From the records below, return every line containing the word "domain".
::: DATA FOR THIS EXERCISE
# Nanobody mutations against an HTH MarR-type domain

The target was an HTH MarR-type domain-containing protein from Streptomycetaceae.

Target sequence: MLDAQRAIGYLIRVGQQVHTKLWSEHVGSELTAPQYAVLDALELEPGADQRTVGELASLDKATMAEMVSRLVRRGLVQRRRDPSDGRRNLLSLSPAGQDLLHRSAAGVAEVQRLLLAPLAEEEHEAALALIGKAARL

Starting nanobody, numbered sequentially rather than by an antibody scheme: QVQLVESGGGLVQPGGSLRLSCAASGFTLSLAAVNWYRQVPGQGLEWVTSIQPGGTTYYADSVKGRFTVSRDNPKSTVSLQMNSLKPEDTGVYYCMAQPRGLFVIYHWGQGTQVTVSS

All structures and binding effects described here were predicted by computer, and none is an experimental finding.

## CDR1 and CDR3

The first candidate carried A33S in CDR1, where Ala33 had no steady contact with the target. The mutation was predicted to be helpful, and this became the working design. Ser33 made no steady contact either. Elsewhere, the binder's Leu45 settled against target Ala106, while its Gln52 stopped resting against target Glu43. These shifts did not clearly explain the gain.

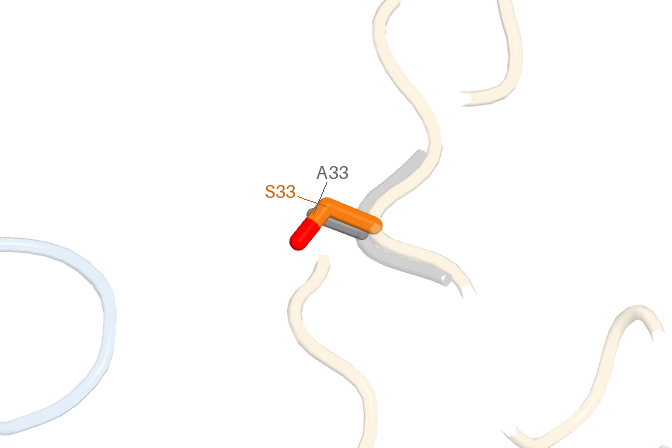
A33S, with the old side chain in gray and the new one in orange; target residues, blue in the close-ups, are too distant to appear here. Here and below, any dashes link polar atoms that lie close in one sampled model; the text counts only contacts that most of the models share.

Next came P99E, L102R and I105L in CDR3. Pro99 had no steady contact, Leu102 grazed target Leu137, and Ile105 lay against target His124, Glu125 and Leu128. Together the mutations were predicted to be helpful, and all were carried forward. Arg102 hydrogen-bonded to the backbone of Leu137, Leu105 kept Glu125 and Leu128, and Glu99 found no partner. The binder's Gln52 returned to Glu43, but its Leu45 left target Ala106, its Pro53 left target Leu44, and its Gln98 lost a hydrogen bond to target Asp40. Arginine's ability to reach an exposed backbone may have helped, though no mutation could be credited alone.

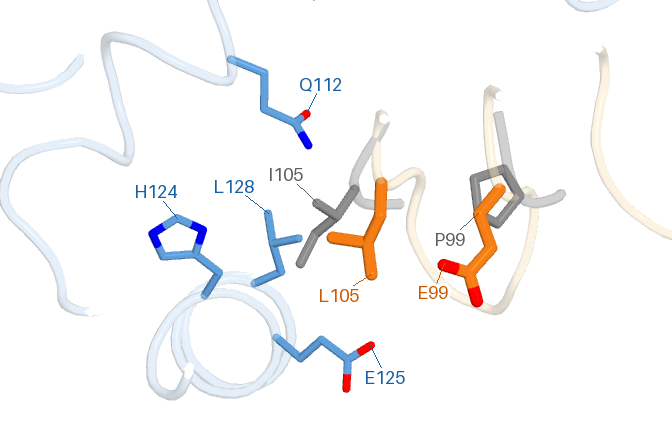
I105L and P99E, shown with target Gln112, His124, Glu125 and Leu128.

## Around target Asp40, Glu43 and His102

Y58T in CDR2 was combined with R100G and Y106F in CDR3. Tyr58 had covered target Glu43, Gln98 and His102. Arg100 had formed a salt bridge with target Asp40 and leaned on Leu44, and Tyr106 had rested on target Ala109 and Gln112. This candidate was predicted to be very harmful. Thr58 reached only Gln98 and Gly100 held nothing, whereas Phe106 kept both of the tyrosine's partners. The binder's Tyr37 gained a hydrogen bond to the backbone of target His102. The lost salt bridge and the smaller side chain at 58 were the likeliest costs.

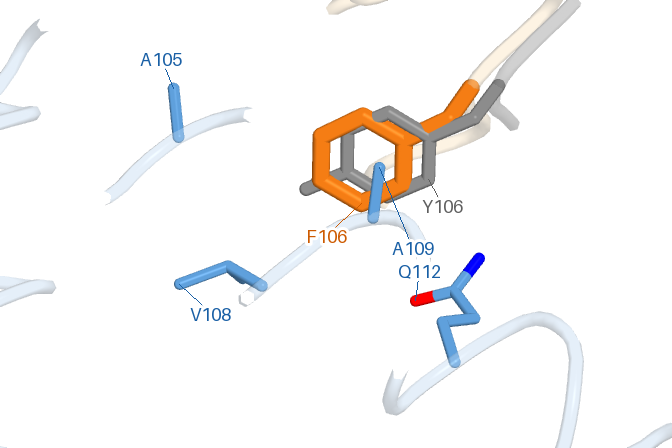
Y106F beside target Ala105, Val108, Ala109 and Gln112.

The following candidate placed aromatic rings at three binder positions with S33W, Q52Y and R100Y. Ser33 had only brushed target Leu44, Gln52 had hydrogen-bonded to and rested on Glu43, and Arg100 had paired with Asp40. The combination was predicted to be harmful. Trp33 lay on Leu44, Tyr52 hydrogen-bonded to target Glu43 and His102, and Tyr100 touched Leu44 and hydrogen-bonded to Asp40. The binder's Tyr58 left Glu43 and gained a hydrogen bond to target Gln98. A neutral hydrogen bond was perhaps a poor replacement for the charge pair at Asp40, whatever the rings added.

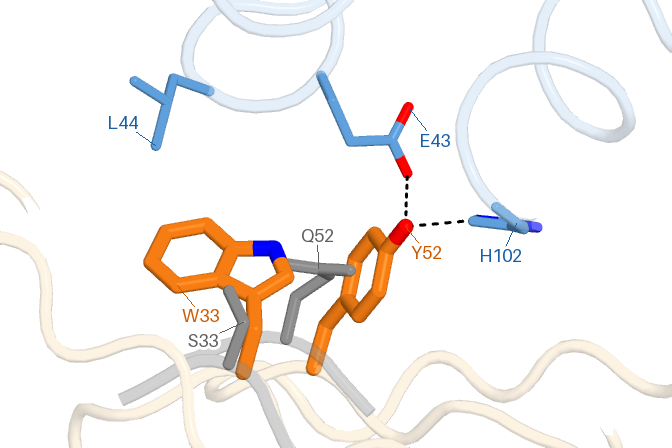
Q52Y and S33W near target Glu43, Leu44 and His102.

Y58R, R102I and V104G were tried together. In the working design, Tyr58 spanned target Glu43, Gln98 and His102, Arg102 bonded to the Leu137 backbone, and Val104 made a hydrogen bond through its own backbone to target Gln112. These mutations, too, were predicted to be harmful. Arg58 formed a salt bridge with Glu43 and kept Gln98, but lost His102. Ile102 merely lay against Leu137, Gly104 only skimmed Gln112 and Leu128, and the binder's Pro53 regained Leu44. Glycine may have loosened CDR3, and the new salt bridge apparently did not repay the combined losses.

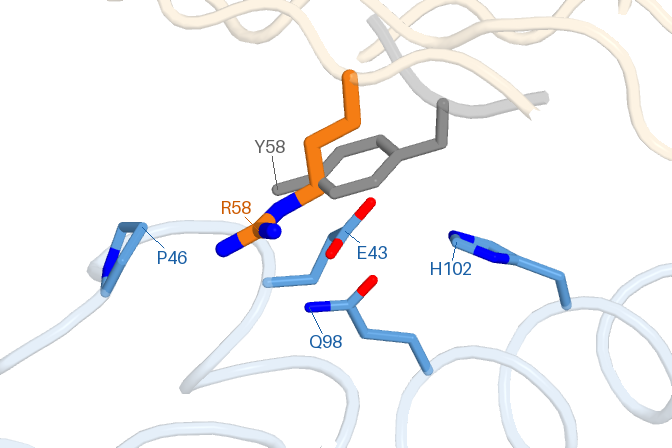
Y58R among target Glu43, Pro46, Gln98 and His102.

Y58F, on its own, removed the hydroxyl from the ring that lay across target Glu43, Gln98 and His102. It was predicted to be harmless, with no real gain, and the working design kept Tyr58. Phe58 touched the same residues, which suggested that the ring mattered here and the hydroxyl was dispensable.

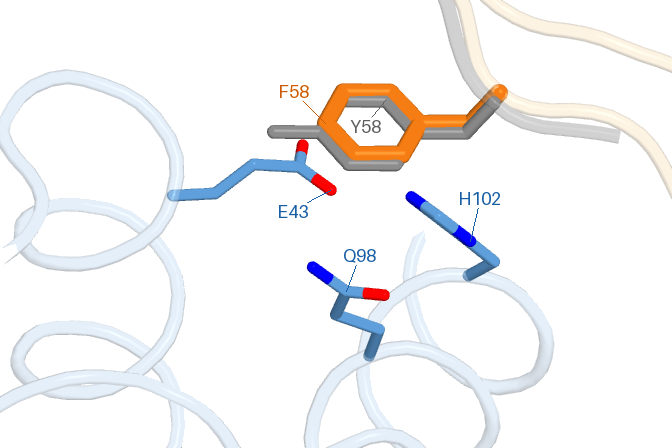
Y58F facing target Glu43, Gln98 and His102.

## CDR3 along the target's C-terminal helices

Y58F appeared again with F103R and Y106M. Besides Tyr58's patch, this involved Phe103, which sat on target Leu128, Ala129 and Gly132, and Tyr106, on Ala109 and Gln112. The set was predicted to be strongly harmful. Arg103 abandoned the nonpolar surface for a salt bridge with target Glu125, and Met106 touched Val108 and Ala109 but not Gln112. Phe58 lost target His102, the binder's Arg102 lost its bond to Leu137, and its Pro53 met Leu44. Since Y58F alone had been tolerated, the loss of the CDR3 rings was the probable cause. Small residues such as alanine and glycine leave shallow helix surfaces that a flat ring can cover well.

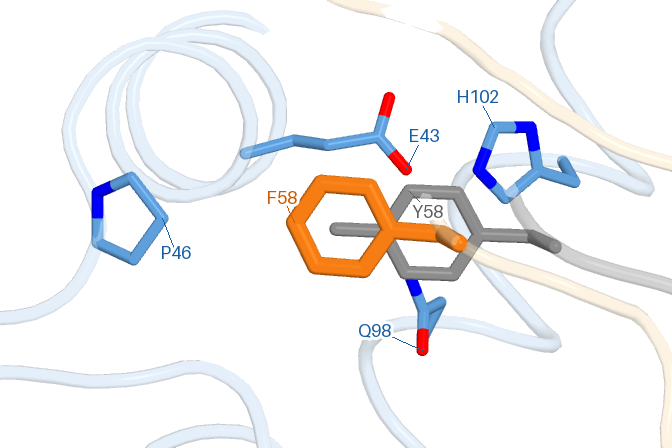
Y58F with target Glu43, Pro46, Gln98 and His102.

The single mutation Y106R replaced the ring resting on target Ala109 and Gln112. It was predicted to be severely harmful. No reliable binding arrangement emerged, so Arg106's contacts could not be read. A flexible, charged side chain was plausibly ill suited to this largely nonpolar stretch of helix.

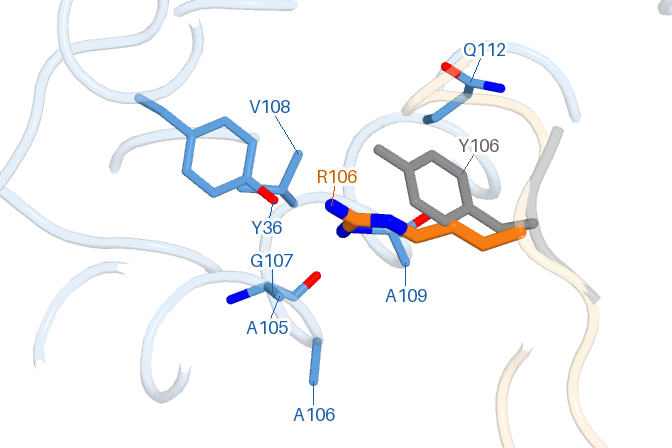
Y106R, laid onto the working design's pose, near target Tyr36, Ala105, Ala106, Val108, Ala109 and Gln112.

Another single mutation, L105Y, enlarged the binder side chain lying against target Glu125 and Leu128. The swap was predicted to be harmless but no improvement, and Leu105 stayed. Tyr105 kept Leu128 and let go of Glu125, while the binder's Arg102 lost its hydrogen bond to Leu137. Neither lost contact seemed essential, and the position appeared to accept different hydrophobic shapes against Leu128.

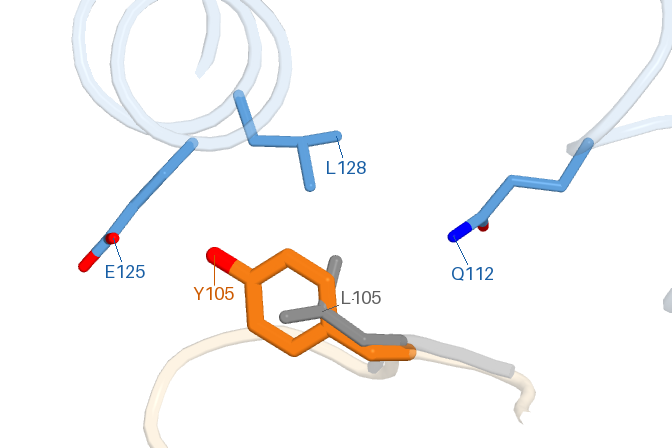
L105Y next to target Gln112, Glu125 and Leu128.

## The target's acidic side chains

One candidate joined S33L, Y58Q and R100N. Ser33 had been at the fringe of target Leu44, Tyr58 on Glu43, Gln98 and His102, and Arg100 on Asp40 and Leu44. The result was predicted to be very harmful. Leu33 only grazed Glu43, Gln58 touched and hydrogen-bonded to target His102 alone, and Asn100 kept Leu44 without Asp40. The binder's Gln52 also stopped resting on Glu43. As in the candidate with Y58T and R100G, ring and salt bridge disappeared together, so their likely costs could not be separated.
::::::
RESULT
# Nanobody mutations against an HTH MarR-type domain
The target was an HTH MarR-type domain-containing protein from Streptomycetaceae.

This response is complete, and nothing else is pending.